Required action – Output verbatim the line with "V99A overlaid on" together with every line beneath it, ending at the last line of the entries.

(Records drawn from a dataset)

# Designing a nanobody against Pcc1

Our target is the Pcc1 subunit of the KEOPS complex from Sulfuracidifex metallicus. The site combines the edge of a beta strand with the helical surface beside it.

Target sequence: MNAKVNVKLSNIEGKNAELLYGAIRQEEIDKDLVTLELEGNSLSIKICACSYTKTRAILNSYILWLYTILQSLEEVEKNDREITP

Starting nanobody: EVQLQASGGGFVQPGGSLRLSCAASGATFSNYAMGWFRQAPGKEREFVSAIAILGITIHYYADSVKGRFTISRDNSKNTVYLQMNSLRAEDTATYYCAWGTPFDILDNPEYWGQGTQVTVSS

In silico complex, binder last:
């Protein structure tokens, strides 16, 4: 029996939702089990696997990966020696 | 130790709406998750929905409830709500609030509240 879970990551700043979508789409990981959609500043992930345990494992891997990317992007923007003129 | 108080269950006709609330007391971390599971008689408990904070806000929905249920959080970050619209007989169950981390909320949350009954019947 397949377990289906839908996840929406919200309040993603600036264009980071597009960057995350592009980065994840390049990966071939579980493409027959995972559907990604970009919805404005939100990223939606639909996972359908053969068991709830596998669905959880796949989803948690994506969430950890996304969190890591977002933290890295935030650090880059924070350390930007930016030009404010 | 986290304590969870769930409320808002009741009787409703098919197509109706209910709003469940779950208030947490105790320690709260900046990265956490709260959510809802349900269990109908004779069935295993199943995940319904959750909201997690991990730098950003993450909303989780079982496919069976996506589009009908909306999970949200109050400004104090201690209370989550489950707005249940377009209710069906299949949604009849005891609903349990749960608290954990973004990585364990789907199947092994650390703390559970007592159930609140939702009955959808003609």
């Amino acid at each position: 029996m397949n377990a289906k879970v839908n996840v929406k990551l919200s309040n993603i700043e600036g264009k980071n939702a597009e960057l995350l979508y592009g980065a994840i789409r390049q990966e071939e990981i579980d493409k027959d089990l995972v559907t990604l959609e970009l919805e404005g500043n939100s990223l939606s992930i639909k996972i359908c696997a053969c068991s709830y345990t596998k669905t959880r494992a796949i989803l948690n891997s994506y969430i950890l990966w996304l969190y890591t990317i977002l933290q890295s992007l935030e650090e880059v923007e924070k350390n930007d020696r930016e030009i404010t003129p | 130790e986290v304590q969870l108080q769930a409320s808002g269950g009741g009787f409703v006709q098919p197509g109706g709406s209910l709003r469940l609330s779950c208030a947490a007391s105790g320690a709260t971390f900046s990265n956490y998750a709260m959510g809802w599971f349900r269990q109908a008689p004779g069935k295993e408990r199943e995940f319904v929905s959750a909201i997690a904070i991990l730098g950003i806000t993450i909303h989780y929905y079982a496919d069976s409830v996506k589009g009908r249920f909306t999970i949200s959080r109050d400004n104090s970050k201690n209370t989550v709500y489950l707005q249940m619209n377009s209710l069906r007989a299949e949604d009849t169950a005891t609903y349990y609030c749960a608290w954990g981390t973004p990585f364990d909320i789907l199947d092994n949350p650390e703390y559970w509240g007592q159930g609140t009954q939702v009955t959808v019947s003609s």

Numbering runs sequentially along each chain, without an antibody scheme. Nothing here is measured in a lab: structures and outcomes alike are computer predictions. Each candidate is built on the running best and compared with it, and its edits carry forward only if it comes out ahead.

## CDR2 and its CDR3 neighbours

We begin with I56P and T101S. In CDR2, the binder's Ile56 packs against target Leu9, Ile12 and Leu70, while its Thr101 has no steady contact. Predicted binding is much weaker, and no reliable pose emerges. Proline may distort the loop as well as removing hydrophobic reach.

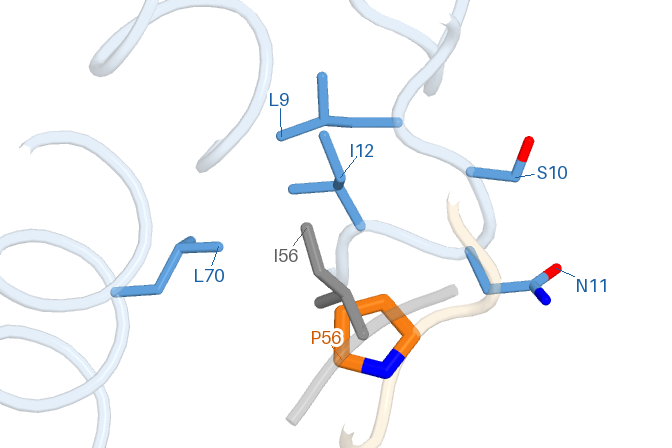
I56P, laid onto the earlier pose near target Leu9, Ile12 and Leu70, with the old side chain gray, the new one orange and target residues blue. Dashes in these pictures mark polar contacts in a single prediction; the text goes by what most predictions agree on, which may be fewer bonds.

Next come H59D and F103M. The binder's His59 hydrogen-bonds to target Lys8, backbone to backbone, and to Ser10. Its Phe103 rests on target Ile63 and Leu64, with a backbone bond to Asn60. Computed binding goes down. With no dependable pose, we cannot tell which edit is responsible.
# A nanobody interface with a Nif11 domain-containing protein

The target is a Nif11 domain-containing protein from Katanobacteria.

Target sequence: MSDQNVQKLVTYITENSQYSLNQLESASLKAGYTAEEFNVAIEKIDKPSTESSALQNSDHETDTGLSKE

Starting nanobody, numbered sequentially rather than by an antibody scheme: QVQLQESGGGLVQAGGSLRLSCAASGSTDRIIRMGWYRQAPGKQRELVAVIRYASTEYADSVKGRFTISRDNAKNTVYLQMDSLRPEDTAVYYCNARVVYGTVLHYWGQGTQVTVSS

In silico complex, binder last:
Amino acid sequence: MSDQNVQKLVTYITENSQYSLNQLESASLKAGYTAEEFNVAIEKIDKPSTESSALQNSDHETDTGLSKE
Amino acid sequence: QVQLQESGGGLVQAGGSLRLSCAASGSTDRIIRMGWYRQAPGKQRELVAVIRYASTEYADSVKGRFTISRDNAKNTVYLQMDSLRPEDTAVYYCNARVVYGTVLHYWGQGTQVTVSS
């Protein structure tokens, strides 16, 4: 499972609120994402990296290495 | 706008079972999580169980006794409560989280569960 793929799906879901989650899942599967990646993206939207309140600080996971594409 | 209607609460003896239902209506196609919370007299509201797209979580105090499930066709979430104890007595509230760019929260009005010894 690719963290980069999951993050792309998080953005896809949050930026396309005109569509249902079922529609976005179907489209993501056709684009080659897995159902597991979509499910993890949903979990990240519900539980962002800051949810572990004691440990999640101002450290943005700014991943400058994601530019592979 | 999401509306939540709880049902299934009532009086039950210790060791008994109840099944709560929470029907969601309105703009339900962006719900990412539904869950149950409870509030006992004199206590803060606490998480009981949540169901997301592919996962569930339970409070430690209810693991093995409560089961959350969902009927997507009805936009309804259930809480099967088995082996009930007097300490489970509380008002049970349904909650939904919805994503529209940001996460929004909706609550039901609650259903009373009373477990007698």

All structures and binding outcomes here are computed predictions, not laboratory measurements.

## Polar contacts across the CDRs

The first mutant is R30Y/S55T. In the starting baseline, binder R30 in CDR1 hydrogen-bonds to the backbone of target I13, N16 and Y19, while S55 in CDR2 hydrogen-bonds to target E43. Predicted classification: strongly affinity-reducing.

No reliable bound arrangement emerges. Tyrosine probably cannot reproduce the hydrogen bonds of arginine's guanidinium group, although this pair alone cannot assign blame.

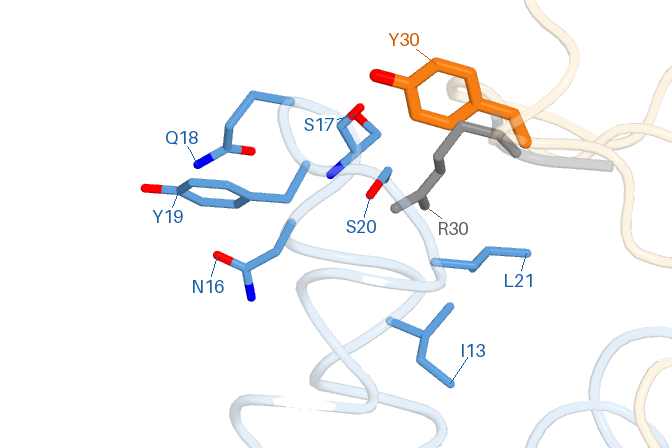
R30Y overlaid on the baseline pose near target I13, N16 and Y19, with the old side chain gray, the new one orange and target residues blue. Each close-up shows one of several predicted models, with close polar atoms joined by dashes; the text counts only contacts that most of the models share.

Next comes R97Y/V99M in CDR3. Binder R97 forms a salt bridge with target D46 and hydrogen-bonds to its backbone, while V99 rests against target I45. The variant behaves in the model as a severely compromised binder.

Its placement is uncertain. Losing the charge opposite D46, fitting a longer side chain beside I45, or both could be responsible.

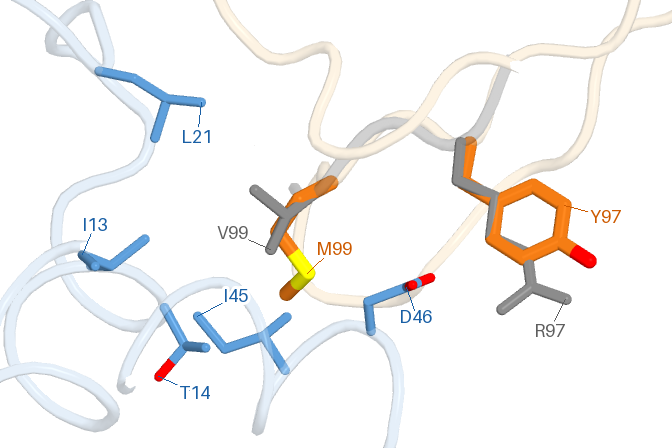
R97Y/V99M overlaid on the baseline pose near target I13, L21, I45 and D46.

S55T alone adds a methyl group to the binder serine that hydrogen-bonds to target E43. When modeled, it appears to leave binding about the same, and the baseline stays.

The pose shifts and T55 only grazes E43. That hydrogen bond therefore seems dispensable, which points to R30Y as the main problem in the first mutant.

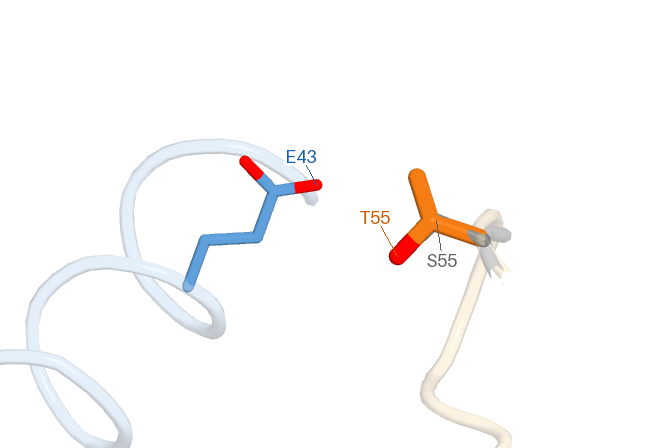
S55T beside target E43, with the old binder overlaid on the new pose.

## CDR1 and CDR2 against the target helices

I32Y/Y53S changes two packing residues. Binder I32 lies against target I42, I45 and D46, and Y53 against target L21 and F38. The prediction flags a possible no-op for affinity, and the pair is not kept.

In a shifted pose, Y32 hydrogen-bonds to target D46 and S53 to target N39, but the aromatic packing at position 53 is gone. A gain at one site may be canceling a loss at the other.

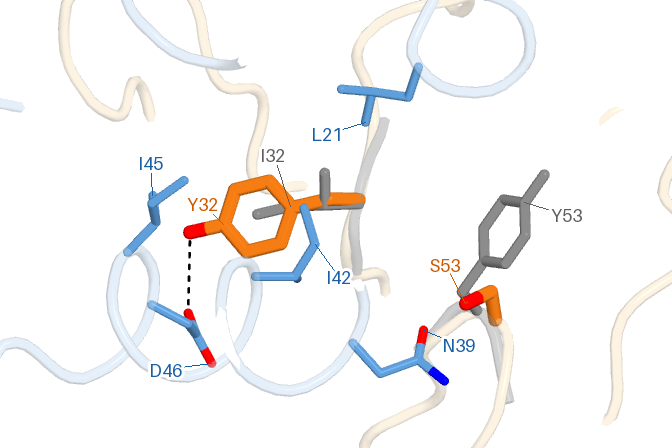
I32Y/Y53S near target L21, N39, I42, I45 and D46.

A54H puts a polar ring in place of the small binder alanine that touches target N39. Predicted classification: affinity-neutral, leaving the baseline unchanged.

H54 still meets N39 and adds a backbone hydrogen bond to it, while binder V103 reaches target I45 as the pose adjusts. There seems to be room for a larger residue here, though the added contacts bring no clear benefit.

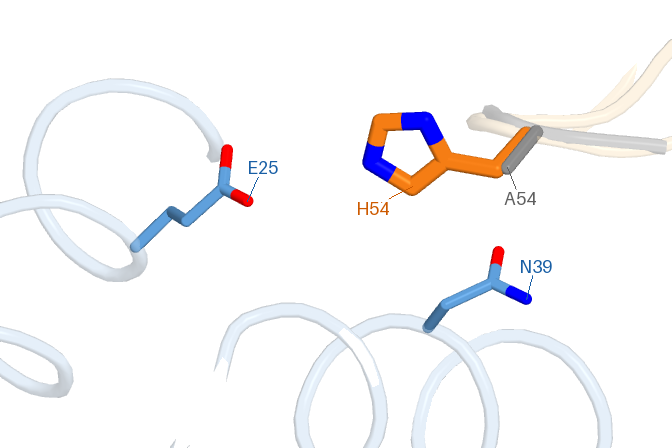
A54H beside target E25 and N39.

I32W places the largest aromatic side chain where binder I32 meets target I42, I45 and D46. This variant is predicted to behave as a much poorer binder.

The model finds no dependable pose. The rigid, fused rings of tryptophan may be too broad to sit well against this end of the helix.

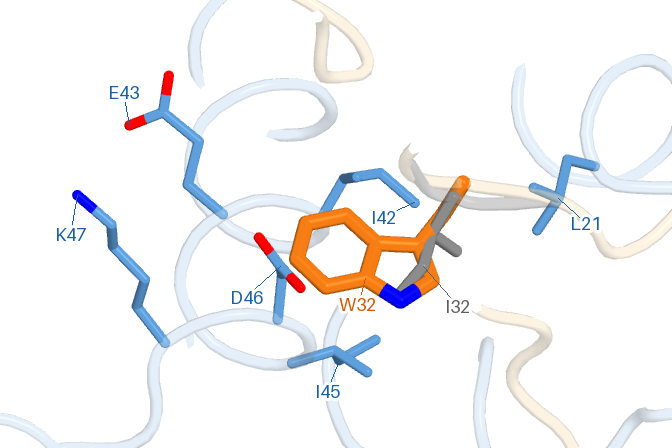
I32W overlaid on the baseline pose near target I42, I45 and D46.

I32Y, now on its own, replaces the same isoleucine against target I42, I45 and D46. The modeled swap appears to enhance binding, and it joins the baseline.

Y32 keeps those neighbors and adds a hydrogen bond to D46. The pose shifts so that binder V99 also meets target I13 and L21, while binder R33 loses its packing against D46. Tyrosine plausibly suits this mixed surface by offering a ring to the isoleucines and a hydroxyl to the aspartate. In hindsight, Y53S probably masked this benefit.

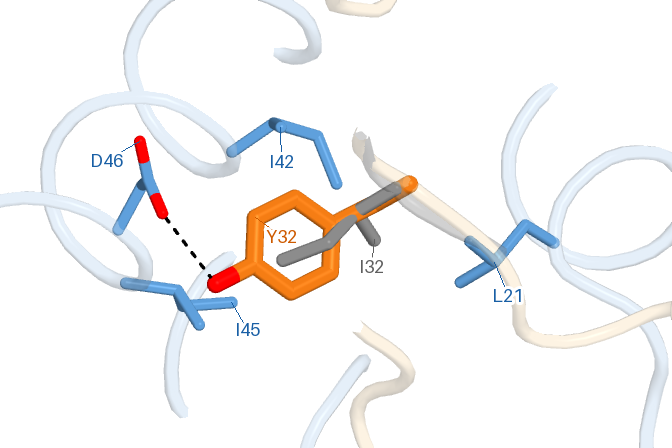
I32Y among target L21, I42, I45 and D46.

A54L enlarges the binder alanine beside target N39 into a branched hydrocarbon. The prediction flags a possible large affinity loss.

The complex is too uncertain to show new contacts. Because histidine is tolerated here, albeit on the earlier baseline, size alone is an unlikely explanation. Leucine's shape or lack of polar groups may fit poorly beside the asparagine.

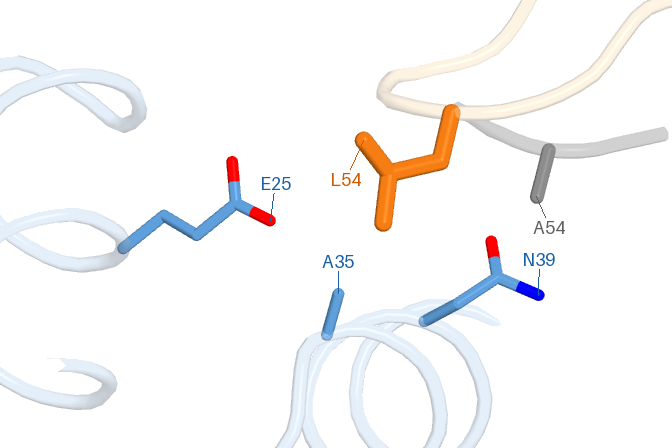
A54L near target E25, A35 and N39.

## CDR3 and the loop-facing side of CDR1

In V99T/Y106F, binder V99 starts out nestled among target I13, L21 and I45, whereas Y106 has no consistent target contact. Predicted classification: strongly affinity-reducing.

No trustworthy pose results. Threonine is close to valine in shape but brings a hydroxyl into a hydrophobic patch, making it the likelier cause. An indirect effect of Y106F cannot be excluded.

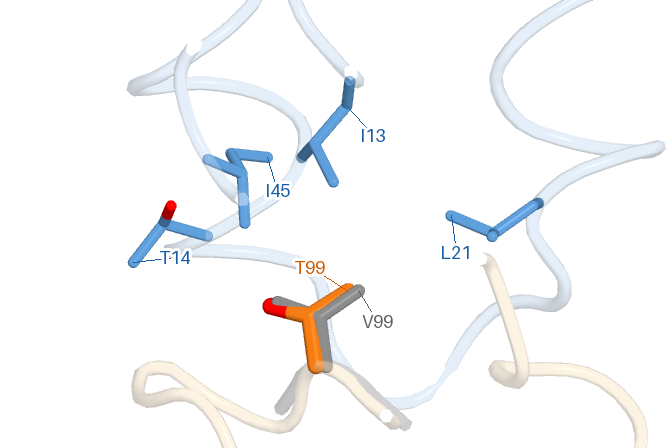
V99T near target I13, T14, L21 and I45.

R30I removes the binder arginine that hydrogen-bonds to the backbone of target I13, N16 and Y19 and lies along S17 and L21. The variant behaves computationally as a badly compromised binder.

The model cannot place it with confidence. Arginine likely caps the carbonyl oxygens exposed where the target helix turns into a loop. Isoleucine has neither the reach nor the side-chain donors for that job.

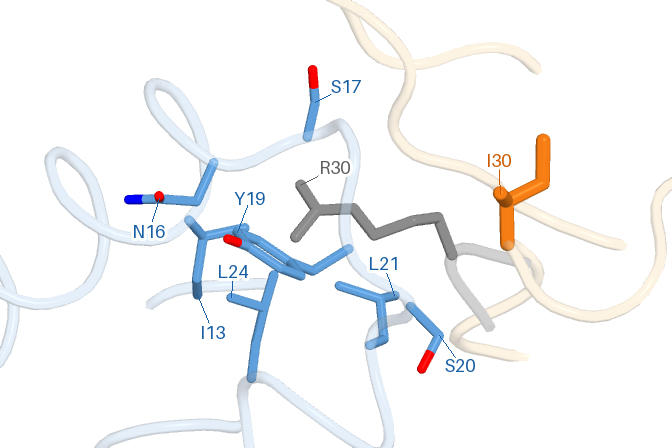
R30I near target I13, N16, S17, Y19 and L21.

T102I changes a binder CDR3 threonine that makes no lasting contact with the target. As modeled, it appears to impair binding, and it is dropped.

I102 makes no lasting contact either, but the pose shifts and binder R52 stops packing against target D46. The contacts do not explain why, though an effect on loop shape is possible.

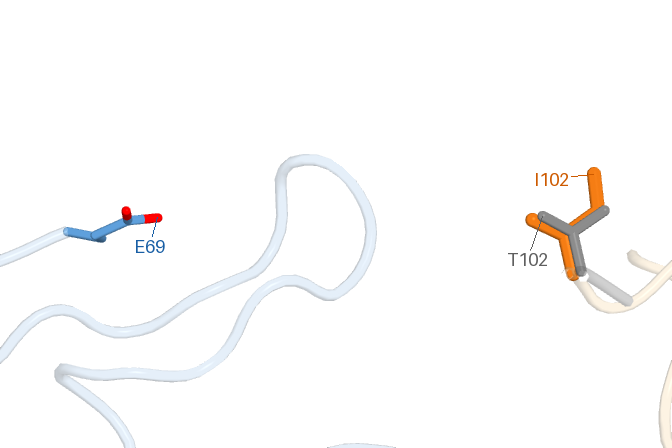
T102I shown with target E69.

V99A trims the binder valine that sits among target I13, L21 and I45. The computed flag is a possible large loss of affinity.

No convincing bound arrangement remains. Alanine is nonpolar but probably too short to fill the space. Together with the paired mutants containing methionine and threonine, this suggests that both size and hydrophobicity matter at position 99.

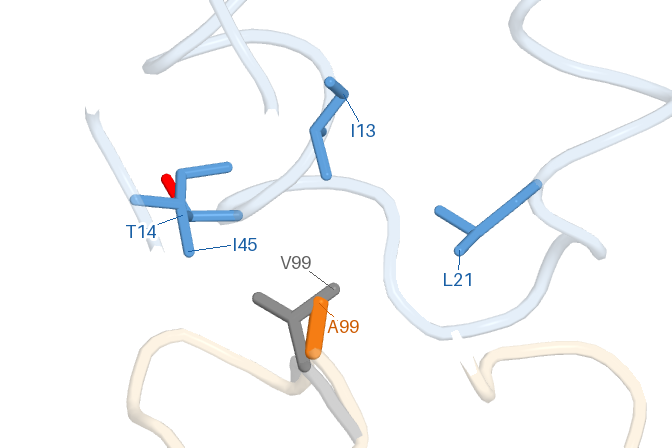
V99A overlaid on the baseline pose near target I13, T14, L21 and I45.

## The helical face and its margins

Reply –
V99A overlaid on the baseline pose near target I13, T14, L21 and I45.

## The helical face and its margins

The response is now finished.